Items listed in a dataset:
+ + + + +

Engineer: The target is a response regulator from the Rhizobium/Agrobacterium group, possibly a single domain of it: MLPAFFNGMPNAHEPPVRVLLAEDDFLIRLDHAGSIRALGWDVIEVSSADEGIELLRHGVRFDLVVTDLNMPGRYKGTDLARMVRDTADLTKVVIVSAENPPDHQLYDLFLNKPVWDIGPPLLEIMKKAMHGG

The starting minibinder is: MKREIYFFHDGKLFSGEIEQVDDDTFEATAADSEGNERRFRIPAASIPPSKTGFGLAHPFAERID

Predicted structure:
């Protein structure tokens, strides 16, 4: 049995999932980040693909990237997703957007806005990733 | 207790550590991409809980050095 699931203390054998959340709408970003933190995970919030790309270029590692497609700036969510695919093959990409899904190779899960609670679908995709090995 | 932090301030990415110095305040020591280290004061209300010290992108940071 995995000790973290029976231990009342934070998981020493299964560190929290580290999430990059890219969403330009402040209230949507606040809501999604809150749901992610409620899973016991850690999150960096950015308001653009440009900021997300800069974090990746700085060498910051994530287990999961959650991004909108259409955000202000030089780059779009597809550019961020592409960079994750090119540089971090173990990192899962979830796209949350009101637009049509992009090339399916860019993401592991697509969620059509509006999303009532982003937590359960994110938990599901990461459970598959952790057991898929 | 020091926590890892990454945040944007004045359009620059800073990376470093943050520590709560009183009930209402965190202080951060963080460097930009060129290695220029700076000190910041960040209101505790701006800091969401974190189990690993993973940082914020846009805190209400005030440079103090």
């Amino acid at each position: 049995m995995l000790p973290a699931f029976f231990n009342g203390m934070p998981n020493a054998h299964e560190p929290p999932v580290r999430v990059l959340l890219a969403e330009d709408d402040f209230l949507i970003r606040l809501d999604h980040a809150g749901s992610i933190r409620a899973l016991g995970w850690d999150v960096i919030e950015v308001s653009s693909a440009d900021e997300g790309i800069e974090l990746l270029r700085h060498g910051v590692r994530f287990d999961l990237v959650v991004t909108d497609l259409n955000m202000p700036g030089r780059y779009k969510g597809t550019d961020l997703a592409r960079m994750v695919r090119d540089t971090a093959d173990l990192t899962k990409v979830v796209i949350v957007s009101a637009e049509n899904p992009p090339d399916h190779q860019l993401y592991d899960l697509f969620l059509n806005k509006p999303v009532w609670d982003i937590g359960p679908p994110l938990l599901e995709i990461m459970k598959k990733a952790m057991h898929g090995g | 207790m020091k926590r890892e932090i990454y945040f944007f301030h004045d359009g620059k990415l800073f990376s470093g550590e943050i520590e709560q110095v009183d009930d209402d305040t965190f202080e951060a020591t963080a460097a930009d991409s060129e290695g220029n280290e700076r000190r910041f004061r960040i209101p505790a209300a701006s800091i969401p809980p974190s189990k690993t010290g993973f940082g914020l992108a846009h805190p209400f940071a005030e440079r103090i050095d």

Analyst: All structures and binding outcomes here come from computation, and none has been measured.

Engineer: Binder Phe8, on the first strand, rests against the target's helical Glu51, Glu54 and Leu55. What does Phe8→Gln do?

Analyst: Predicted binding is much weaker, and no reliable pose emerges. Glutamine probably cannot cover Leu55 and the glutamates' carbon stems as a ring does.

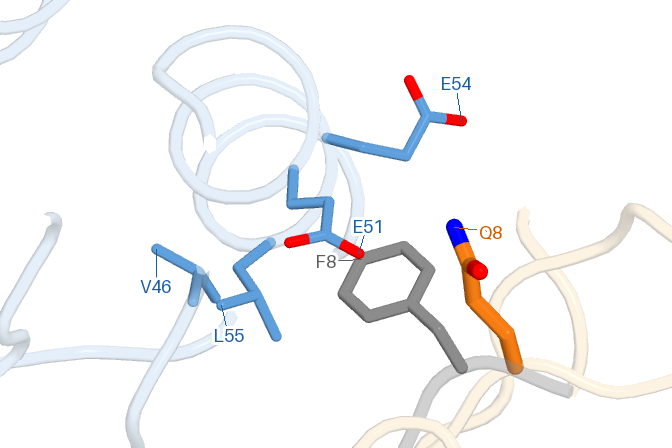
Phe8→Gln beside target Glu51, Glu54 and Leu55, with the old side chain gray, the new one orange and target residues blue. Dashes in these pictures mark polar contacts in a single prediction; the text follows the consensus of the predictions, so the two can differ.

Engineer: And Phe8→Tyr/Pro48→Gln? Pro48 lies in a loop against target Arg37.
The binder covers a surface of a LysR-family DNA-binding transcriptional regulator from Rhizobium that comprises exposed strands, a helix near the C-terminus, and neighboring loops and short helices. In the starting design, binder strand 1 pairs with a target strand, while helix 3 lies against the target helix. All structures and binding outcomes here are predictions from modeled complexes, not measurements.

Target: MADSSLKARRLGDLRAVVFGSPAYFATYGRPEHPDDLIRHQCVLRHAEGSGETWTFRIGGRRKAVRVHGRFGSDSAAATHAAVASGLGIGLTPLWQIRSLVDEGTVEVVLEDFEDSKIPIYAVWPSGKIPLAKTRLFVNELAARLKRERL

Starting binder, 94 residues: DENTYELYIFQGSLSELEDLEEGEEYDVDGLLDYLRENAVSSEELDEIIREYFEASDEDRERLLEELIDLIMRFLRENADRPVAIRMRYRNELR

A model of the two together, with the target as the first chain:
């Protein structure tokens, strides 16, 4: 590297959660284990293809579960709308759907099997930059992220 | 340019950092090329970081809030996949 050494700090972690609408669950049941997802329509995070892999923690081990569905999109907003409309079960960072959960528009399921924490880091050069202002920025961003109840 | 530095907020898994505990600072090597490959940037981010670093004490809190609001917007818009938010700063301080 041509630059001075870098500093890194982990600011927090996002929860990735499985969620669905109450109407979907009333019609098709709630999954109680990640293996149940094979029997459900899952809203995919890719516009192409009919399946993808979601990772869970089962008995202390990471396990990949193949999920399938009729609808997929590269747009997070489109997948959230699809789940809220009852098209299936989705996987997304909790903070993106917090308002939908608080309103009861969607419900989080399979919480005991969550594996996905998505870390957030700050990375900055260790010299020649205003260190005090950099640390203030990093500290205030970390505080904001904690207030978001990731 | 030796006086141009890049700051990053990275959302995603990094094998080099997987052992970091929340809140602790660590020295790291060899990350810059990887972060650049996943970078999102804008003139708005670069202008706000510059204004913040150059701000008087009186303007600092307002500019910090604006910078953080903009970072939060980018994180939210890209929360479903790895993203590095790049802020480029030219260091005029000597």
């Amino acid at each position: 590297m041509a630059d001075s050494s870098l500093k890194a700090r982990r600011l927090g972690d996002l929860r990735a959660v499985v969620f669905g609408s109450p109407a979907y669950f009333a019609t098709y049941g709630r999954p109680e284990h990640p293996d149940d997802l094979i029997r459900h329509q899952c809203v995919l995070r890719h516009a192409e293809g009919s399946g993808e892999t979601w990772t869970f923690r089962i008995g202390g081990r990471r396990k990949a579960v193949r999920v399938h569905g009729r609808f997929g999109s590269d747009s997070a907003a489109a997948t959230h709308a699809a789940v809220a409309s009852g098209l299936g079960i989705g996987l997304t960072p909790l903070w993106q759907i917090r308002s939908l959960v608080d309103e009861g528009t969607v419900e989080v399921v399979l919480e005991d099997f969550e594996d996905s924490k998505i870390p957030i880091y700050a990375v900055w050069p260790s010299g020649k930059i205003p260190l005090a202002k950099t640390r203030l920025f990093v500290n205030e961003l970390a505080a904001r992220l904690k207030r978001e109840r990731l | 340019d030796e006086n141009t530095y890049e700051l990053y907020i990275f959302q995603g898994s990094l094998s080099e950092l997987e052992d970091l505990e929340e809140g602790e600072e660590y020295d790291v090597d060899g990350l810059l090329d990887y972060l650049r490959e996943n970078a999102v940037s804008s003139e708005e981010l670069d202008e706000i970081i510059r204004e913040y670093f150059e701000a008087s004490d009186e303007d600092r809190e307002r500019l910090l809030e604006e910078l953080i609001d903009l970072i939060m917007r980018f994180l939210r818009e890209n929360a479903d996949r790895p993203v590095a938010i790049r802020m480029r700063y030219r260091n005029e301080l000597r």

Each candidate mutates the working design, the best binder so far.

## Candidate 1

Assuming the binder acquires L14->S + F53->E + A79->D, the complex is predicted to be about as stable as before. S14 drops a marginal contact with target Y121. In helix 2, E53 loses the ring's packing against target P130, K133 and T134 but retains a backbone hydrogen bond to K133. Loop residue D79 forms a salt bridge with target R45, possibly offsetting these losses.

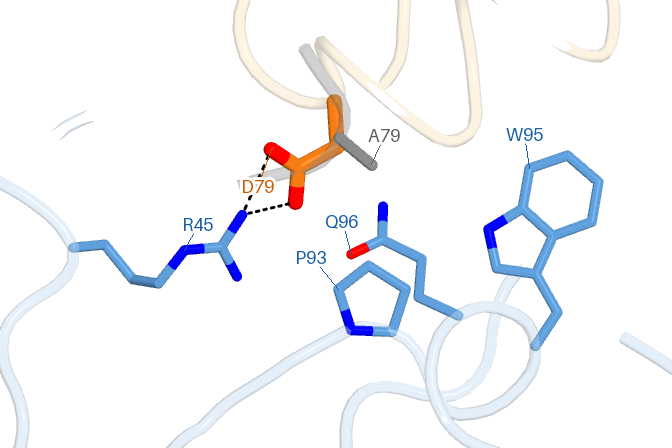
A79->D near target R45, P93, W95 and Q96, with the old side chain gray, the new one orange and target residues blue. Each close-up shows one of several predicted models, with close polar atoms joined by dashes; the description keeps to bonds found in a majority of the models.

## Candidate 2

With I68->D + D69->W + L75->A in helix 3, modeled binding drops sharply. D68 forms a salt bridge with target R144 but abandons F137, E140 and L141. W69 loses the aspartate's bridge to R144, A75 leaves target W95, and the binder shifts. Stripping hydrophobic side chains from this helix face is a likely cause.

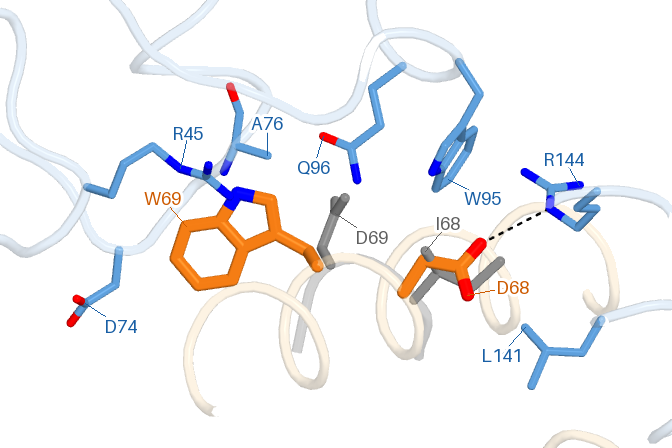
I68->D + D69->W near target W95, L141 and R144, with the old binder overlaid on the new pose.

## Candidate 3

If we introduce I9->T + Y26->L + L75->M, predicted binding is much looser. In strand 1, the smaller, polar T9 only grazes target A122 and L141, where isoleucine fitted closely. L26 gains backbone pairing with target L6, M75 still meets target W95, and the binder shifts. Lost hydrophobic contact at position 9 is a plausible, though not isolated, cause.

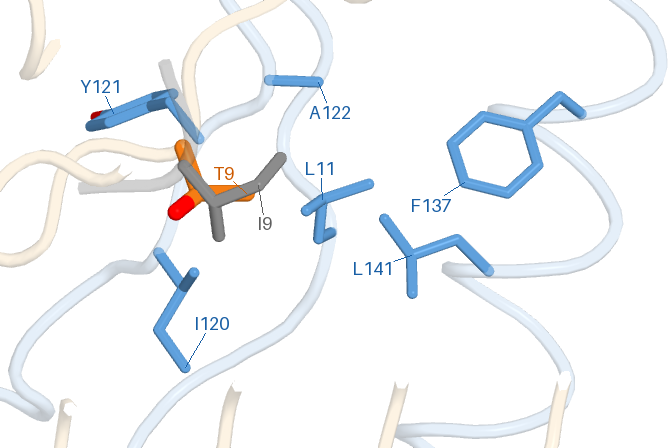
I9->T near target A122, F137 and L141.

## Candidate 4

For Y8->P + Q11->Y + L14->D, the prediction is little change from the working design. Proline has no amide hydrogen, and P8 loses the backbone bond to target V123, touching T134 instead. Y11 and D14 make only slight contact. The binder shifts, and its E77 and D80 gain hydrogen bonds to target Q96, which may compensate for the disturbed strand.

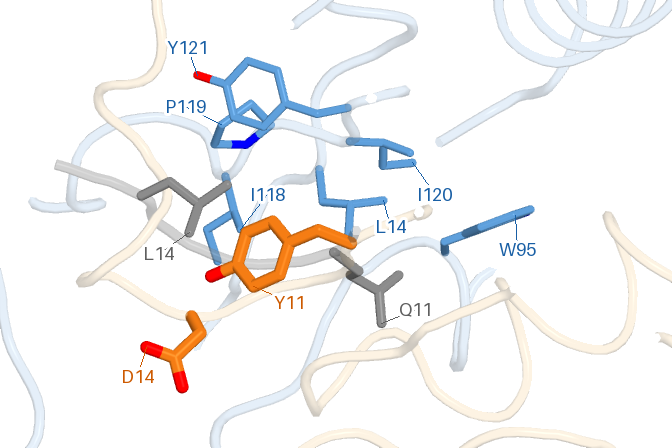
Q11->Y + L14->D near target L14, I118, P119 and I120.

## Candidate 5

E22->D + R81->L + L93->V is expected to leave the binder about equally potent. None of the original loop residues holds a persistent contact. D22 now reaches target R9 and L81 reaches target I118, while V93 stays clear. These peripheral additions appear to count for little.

+ + + + +

Problem to solve:
The lines above that hold the string "predictions" are to be located and copied.

Answer to this exercise:
Phe8→Gln beside target Glu51, Glu54 and Leu55, with the old side chain gray, the new one orange and target residues blue. Dashes in these pictures mark polar contacts in a single prediction; the text follows the consensus of the predictions, so the two can differ.
The binder covers a surface of a LysR-family DNA-binding transcriptional regulator from Rhizobium that comprises exposed strands, a helix near the C-terminus, and neighboring loops and short helices. In the starting design, binder strand 1 pairs with a target strand, while helix 3 lies against the target helix. All structures and binding outcomes here are predictions from modeled complexes, not measurements.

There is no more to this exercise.